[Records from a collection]
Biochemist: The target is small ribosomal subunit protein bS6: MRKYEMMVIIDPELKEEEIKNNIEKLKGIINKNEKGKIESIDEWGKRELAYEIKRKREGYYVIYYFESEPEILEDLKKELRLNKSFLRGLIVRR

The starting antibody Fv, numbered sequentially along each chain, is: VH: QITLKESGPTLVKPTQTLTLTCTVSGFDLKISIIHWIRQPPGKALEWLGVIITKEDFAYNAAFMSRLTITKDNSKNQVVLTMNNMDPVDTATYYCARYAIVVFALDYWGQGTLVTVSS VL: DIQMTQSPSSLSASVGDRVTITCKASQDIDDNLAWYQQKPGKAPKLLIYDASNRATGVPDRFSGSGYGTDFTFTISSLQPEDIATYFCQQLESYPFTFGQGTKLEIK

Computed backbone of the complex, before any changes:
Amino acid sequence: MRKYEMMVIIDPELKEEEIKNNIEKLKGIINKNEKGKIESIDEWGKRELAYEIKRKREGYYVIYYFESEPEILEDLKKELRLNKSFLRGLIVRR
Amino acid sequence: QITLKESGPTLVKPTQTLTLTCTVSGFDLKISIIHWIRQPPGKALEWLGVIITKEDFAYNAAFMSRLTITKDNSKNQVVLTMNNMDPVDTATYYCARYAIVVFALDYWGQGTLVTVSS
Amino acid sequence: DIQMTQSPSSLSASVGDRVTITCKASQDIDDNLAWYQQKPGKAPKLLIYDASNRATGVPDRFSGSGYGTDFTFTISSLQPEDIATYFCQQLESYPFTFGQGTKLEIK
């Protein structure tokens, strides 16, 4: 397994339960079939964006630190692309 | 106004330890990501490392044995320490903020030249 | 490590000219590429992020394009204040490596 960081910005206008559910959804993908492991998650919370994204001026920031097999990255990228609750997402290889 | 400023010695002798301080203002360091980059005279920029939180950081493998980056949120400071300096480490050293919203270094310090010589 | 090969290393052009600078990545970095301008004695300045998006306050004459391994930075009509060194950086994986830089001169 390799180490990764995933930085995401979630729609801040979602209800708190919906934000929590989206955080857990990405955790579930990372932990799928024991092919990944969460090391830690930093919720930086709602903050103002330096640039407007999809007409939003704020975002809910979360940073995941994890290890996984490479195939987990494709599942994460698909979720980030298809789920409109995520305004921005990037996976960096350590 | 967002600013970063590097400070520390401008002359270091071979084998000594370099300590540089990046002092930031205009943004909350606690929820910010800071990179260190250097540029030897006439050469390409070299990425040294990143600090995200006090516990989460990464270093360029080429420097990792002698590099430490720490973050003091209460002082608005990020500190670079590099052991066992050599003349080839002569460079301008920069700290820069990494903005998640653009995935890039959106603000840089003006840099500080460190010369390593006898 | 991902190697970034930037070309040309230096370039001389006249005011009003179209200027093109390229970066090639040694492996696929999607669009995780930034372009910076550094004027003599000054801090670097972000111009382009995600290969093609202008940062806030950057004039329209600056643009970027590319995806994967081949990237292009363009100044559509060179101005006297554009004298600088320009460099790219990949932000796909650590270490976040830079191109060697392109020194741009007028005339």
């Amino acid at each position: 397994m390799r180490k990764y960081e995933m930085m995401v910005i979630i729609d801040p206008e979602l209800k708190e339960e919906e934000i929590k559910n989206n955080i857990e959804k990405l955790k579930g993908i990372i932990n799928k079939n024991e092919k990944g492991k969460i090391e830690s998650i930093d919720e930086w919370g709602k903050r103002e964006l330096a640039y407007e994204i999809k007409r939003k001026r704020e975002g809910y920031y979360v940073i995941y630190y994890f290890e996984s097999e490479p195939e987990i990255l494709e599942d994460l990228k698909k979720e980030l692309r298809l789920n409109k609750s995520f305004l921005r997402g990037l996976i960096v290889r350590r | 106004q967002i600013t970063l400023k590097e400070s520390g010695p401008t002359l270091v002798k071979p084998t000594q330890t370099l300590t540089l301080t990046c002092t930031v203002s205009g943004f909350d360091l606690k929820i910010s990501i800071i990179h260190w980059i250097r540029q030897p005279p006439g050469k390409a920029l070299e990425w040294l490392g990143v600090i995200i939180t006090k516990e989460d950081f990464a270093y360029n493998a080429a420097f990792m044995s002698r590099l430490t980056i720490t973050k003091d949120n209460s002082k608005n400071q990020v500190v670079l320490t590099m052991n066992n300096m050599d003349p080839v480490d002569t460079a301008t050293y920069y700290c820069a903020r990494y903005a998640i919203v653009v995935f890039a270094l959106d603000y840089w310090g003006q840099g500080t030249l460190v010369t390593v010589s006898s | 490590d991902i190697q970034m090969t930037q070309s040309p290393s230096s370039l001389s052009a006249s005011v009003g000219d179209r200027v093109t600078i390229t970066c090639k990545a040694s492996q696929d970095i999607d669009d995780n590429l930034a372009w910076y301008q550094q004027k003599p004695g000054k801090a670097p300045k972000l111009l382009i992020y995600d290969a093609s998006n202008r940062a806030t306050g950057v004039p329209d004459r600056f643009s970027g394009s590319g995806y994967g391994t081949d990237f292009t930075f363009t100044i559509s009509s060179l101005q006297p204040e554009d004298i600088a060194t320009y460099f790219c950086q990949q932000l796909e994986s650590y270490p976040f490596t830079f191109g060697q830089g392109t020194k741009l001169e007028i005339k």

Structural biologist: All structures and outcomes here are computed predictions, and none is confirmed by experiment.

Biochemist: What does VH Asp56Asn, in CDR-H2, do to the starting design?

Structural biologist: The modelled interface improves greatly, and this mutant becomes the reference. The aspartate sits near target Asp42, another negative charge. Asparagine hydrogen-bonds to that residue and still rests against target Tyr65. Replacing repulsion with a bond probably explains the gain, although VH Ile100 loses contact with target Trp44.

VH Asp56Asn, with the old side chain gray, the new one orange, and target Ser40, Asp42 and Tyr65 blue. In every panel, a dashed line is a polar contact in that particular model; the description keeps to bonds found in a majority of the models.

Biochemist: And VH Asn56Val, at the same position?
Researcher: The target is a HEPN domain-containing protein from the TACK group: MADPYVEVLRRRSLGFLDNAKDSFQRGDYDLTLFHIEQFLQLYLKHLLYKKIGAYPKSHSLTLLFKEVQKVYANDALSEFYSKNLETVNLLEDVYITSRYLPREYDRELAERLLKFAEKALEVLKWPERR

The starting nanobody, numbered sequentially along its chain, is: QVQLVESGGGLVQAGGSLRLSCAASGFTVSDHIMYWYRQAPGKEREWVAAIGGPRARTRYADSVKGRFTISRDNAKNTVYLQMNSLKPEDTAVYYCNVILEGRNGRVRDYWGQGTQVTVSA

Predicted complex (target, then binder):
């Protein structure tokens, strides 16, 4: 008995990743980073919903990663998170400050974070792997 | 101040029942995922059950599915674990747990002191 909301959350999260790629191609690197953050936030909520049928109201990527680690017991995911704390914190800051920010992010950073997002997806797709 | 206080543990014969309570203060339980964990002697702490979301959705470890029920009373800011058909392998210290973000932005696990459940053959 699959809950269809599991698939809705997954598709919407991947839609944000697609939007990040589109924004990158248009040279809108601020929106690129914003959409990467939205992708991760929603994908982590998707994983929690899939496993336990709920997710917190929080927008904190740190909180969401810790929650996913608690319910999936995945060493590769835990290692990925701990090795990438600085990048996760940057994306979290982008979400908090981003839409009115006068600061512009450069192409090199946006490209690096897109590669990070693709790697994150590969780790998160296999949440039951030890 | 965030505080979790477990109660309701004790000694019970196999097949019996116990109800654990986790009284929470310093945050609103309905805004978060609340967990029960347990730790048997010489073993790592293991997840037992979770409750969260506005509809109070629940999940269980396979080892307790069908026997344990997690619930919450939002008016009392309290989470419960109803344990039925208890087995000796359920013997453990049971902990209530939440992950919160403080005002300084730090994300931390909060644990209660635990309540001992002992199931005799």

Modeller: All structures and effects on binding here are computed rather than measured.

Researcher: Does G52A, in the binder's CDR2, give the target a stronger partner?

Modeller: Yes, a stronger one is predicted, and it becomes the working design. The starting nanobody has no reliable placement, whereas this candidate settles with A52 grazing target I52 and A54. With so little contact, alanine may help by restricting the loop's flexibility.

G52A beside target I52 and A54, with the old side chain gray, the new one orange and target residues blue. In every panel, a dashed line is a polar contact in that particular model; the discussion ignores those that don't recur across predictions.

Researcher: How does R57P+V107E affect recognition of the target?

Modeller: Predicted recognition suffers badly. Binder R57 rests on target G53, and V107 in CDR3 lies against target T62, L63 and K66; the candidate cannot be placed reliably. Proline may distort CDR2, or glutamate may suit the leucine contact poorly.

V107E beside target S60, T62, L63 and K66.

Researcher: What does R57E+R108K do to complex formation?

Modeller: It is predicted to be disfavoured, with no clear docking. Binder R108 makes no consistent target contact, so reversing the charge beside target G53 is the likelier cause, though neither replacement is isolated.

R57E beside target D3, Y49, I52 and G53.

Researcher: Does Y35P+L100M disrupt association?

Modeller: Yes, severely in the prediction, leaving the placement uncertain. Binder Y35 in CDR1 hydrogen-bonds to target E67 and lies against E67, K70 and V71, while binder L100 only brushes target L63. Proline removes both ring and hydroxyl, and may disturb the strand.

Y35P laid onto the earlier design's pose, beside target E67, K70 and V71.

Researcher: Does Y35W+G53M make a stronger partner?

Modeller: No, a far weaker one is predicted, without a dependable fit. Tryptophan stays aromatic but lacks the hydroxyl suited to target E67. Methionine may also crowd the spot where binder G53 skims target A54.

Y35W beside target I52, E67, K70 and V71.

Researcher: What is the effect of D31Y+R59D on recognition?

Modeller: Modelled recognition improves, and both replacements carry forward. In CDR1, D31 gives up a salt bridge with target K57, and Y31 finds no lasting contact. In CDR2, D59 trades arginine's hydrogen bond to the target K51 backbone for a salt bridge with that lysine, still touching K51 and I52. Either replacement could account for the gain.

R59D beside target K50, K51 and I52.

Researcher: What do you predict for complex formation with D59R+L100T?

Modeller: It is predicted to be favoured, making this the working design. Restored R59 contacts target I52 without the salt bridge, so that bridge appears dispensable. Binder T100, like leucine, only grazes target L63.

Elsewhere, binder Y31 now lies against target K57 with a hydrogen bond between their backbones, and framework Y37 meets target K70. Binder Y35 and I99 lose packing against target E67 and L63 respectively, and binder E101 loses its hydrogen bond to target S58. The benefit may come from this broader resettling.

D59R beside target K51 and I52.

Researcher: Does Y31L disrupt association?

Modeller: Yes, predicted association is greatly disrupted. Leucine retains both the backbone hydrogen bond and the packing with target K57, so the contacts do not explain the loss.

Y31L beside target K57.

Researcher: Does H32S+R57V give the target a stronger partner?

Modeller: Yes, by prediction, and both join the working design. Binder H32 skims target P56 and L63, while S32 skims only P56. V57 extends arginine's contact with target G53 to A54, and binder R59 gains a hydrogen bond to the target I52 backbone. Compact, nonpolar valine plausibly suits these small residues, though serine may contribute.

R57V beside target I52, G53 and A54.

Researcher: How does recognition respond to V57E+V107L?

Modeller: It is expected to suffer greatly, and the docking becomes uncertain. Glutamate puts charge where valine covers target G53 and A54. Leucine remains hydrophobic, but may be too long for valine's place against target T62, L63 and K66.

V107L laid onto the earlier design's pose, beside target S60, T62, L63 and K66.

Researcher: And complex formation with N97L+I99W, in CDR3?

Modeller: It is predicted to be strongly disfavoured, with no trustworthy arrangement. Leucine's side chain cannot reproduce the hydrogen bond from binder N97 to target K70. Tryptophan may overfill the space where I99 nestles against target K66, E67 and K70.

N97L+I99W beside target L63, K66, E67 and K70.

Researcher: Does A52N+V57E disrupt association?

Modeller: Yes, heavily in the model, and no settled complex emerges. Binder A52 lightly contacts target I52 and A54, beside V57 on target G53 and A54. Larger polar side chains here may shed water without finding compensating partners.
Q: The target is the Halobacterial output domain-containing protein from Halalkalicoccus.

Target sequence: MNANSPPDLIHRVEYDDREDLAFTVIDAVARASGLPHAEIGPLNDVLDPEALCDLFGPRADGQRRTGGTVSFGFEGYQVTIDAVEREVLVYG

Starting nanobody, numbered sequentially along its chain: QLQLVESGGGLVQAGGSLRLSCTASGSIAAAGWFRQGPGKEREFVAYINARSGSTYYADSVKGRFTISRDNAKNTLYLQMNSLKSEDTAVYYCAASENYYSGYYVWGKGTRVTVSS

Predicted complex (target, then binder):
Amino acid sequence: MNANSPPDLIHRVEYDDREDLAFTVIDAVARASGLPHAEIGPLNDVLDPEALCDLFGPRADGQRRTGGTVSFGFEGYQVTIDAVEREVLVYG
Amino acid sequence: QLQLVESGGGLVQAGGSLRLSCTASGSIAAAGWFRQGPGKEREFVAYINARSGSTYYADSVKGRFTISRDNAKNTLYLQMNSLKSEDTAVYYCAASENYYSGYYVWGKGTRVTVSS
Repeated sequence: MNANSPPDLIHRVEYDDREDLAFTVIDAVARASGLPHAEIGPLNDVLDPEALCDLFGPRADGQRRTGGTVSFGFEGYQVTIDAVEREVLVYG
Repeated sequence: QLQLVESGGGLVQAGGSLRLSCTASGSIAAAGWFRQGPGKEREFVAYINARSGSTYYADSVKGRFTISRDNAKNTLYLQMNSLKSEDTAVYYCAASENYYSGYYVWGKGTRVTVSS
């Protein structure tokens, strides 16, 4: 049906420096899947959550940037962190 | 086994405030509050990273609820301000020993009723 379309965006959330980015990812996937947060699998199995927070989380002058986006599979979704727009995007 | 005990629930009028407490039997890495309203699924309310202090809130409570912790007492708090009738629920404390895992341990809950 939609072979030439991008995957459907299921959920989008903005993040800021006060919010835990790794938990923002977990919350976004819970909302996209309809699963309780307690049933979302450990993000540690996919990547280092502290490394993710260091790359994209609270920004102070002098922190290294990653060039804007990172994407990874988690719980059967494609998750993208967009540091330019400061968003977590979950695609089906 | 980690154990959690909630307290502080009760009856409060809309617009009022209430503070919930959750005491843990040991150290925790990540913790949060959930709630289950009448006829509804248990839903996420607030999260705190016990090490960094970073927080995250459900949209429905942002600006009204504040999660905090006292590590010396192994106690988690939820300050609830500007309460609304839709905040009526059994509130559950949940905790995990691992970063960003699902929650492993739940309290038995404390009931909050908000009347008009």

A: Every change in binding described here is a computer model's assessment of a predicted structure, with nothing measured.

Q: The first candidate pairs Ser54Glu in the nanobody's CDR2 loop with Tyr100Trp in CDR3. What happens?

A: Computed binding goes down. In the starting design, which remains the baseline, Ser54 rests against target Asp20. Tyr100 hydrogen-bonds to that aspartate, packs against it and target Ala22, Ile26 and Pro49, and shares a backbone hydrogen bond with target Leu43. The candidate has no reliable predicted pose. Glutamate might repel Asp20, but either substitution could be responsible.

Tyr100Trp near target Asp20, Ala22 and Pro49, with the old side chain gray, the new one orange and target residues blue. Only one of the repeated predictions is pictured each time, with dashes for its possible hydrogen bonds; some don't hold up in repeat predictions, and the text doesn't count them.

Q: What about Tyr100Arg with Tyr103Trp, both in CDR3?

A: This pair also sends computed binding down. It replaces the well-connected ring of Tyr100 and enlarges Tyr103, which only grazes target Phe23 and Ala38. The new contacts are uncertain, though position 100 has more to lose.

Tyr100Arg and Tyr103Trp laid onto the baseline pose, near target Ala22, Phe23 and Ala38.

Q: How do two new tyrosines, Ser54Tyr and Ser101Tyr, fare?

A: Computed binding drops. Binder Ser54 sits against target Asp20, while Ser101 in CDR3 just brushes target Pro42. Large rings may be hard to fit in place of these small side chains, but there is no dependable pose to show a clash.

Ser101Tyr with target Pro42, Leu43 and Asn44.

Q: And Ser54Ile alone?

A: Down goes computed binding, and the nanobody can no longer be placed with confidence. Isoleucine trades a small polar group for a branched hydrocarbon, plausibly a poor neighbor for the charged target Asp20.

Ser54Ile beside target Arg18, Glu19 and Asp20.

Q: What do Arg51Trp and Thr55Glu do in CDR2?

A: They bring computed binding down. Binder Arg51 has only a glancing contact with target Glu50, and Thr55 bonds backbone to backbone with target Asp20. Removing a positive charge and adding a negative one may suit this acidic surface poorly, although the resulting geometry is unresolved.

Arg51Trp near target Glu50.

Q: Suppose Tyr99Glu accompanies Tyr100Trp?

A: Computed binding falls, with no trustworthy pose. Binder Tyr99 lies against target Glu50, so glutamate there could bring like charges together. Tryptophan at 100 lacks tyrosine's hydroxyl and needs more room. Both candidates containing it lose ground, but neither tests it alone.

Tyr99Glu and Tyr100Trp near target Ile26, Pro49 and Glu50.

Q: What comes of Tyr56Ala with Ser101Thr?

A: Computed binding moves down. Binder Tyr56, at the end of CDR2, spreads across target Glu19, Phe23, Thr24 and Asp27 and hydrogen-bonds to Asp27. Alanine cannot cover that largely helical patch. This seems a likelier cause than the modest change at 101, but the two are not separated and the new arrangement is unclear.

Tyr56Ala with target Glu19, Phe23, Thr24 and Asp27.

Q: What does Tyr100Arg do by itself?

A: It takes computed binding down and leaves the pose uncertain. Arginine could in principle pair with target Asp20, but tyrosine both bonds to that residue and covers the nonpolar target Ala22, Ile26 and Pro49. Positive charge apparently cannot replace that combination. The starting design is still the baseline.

◆ Work to be completed ◆
An answer consisting of the number alone is required: how many lines in the entries hold the string "QITLKESGPTLVKPTQTLTLTCTVSGFDLKISIIHWIRQPPGKALEWLGVIITKEDFAYNAAFMSRLTITKDNSKNQVVLTMNNMDPVDTATYYCARYAIVVFALDYWGQGTLVTVSS"?

◆ Exercise answer ◆
2